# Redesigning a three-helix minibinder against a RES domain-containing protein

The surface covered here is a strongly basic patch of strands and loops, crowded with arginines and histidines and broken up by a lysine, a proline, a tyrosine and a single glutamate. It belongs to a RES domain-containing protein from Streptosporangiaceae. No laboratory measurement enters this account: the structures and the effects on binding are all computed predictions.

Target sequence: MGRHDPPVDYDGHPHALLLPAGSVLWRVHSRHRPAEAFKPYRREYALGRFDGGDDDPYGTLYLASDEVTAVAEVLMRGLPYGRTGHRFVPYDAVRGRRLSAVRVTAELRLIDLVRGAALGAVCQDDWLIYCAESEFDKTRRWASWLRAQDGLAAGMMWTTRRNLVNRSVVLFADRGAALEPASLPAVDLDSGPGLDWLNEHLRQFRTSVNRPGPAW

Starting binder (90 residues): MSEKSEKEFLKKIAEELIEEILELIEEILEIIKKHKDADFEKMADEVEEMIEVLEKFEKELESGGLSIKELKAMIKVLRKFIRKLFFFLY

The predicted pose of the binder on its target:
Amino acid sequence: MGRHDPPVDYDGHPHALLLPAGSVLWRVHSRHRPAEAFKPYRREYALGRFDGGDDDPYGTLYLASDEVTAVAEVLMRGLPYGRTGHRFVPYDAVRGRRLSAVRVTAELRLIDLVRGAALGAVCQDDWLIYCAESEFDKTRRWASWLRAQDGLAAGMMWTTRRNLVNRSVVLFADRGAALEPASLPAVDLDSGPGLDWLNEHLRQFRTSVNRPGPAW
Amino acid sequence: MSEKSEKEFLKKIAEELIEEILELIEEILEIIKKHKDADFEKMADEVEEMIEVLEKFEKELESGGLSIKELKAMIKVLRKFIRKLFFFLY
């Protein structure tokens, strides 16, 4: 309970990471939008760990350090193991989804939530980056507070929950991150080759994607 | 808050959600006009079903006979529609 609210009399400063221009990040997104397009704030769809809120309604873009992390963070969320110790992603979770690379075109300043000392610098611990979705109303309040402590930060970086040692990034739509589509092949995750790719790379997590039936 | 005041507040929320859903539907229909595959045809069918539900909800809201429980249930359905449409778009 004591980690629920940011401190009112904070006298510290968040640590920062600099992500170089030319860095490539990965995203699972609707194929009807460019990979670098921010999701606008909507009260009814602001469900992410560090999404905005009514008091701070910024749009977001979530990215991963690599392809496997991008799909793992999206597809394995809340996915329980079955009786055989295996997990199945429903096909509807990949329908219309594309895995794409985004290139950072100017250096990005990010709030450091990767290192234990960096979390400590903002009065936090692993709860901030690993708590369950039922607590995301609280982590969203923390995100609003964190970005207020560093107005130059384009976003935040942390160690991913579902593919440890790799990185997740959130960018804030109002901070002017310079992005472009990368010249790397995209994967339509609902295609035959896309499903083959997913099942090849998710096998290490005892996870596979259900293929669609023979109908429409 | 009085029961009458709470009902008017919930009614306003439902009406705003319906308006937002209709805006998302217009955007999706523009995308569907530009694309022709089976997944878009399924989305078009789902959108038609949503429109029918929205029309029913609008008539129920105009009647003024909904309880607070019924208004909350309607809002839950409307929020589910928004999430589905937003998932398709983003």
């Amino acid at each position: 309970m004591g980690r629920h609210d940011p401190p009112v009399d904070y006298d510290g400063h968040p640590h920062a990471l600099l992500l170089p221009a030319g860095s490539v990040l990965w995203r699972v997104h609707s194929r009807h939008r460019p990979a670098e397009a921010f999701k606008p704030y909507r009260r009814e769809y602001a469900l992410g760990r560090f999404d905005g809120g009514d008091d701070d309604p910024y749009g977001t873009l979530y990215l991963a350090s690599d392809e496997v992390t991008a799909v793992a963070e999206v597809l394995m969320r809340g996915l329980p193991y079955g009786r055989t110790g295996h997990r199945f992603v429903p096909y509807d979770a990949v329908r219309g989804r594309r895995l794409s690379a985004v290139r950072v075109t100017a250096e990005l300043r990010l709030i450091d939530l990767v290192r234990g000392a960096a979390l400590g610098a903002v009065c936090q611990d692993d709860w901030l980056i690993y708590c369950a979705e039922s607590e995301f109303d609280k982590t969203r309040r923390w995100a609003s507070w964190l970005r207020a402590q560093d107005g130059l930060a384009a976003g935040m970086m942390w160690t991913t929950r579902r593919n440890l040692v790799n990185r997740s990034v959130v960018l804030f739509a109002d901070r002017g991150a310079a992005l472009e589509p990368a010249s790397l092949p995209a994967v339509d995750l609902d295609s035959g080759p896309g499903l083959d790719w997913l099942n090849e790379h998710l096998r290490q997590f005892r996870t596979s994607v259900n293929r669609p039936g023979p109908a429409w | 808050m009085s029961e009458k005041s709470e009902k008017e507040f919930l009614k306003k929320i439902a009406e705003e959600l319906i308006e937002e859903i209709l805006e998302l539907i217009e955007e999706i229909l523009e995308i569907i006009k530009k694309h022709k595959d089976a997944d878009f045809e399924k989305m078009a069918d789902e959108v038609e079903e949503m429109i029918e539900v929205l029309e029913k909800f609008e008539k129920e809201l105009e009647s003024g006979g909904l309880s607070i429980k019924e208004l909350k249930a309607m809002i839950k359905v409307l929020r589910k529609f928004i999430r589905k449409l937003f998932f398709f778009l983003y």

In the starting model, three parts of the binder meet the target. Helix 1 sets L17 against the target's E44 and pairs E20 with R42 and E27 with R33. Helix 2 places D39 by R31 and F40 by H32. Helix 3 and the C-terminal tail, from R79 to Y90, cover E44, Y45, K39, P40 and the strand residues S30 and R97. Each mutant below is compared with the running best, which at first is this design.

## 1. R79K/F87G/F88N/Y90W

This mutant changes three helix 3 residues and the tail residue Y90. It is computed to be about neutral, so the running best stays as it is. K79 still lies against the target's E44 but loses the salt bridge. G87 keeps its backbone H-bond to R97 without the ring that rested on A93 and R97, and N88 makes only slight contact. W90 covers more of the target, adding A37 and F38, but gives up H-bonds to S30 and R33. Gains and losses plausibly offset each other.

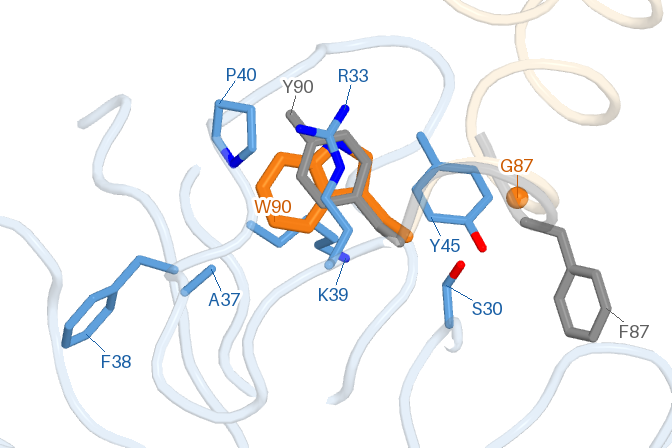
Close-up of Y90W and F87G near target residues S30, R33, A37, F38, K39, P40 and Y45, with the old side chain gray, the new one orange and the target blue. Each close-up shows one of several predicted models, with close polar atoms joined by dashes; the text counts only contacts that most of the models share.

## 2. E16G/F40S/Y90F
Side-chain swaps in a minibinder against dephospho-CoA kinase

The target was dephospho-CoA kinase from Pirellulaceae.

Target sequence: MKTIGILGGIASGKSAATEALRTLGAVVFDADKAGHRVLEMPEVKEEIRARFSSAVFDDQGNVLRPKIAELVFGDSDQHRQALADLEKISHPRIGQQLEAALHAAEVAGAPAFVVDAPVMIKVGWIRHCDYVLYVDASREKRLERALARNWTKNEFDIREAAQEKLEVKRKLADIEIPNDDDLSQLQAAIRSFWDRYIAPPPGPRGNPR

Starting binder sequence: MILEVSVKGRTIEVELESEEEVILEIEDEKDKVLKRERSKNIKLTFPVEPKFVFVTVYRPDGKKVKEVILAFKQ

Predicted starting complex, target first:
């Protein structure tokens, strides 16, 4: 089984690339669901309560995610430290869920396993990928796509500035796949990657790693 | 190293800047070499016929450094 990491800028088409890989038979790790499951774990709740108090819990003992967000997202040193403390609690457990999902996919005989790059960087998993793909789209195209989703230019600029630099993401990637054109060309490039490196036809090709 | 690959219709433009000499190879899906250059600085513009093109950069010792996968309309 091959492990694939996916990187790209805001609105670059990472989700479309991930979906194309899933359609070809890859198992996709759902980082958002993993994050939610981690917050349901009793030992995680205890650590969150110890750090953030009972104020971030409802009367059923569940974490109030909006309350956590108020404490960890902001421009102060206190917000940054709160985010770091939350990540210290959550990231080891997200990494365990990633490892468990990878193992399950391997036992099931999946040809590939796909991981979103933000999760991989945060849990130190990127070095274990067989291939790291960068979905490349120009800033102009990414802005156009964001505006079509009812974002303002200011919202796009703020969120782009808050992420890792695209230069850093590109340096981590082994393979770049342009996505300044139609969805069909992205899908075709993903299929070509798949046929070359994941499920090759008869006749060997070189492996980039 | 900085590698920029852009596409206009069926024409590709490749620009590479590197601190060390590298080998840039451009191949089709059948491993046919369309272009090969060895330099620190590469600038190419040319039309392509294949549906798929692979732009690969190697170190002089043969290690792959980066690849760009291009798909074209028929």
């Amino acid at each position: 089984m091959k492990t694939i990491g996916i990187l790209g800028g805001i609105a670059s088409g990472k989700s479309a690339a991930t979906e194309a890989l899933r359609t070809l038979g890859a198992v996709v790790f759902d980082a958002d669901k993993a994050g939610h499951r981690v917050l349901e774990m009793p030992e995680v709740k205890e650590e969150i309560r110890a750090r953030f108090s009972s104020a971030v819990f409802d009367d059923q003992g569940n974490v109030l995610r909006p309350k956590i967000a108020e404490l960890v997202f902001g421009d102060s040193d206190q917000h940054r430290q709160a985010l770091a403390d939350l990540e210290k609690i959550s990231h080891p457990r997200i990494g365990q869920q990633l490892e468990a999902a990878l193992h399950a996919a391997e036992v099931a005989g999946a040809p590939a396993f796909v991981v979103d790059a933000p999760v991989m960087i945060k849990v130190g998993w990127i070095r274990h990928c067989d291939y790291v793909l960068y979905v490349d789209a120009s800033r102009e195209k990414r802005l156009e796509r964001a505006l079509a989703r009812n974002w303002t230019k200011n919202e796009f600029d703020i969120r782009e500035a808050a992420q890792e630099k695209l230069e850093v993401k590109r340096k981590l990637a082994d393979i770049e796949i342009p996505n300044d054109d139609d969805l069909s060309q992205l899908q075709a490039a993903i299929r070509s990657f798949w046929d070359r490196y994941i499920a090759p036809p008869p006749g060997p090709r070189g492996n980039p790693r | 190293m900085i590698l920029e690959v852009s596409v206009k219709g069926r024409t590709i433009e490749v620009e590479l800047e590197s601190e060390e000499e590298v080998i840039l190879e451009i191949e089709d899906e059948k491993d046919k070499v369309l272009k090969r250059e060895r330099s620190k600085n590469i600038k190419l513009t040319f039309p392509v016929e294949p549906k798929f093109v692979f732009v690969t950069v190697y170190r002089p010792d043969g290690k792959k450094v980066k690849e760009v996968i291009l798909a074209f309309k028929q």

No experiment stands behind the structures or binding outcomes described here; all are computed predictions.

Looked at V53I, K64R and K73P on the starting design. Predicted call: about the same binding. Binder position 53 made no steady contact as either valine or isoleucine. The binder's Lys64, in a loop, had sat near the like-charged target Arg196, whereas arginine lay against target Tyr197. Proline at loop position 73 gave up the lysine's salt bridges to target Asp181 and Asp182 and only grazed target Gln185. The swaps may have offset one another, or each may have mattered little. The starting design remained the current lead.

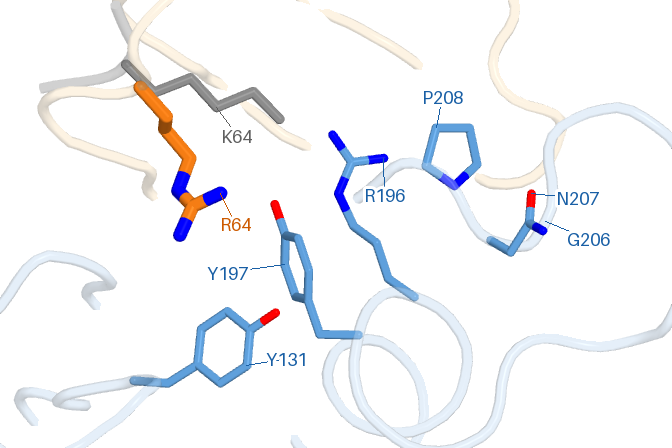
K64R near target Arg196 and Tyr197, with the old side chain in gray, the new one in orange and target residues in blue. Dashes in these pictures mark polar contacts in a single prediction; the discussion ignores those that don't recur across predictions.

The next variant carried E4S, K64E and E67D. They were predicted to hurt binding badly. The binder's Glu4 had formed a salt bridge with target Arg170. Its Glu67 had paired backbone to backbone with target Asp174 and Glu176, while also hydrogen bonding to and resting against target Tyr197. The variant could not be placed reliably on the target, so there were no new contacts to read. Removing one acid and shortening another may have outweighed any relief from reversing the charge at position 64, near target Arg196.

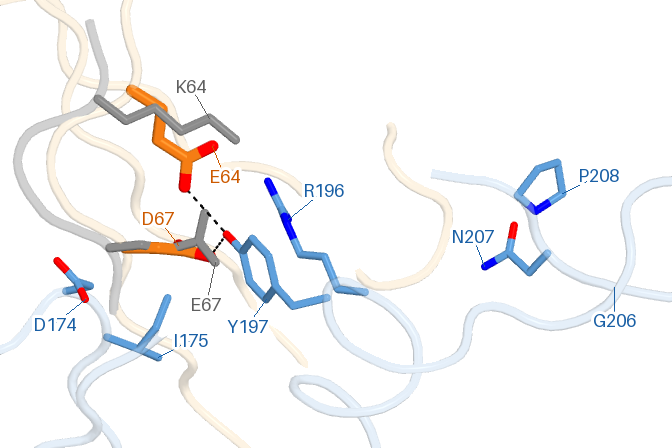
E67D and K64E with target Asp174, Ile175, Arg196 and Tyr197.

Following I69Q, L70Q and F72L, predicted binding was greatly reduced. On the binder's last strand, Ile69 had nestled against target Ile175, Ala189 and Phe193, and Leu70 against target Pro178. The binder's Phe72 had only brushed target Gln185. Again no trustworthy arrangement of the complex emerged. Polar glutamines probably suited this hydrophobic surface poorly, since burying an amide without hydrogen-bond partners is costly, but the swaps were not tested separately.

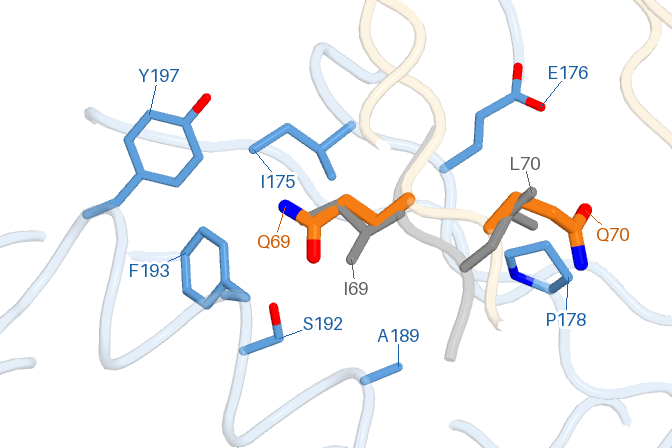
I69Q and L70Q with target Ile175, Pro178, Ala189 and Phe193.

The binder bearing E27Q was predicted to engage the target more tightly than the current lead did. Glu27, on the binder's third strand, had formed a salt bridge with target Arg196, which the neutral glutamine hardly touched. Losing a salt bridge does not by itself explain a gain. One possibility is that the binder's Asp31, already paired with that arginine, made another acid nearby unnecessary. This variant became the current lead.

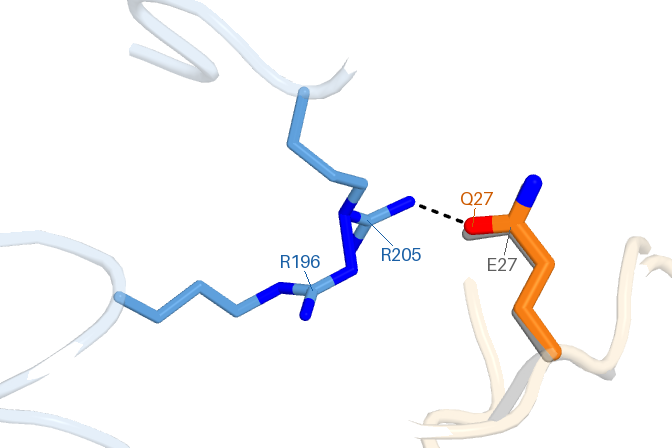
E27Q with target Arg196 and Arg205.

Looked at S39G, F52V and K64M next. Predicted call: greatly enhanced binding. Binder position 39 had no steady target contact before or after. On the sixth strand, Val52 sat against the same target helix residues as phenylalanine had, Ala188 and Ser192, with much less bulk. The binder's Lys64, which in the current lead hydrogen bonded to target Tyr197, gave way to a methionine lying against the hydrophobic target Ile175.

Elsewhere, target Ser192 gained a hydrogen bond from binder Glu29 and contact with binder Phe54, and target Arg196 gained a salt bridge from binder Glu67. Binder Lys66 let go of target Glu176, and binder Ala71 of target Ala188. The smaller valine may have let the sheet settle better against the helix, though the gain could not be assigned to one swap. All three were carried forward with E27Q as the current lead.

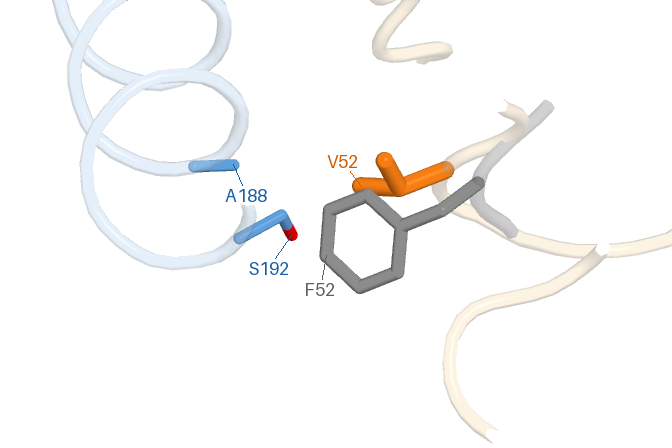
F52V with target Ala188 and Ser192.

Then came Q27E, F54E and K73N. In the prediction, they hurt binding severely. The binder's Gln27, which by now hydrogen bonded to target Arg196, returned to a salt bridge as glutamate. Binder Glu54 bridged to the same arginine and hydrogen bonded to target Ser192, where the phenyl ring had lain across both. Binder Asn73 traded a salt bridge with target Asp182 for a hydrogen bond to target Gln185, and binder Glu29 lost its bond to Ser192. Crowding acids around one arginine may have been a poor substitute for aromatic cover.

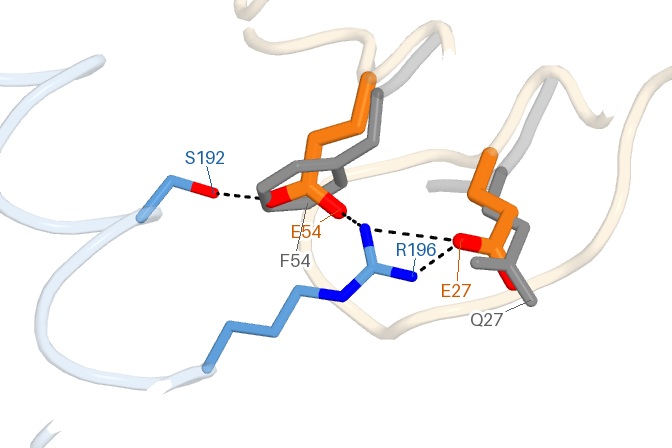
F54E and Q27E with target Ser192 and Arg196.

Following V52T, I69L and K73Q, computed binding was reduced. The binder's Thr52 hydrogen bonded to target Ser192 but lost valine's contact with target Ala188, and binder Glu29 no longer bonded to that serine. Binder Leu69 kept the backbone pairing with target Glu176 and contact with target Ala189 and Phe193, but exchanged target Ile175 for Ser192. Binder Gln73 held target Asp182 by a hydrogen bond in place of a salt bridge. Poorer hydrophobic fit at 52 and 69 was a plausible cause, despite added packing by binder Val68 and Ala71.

TASK OBJECTIVE
Write out exactly the run of lines above that starts at the line containing "Following I69Q, L70Q" and ends at the line containing "F52V with target Ala188 and Ser192.". Include both, and leave the pictures out.

SOLVED EXERCISE
Following I69Q, L70Q and F72L, predicted binding was greatly reduced. On the binder's last strand, Ile69 had nestled against target Ile175, Ala189 and Phe193, and Leu70 against target Pro178. The binder's Phe72 had only brushed target Gln185. Again no trustworthy arrangement of the complex emerged. Polar glutamines probably suited this hydrophobic surface poorly, since burying an amide without hydrogen-bond partners is costly, but the swaps were not tested separately.

I69Q and L70Q with target Ile175, Pro178, Ala189 and Phe193.

The binder bearing E27Q was predicted to engage the target more tightly than the current lead did. Glu27, on the binder's third strand, had formed a salt bridge with target Arg196, which the neutral glutamine hardly touched. Losing a salt bridge does not by itself explain a gain. One possibility is that the binder's Asp31, already paired with that arginine, made another acid nearby unnecessary. This variant became the current lead.

E27Q with target Arg196 and Arg205.

Looked at S39G, F52V and K64M next. Predicted call: greatly enhanced binding. Binder position 39 had no steady target contact before or after. On the sixth strand, Val52 sat against the same target helix residues as phenylalanine had, Ala188 and Ser192, with much less bulk. The binder's Lys64, which in the current lead hydrogen bonded to target Tyr197, gave way to a methionine lying against the hydrophobic target Ile175.

Elsewhere, target Ser192 gained a hydrogen bond from binder Glu29 and contact with binder Phe54, and target Arg196 gained a salt bridge from binder Glu67. Binder Lys66 let go of target Glu176, and binder Ala71 of target Ala188. The smaller valine may have let the sheet settle better against the helix, though the gain could not be assigned to one swap. All three were carried forward with E27Q as the current lead.

F52V with target Ala188 and Ser192.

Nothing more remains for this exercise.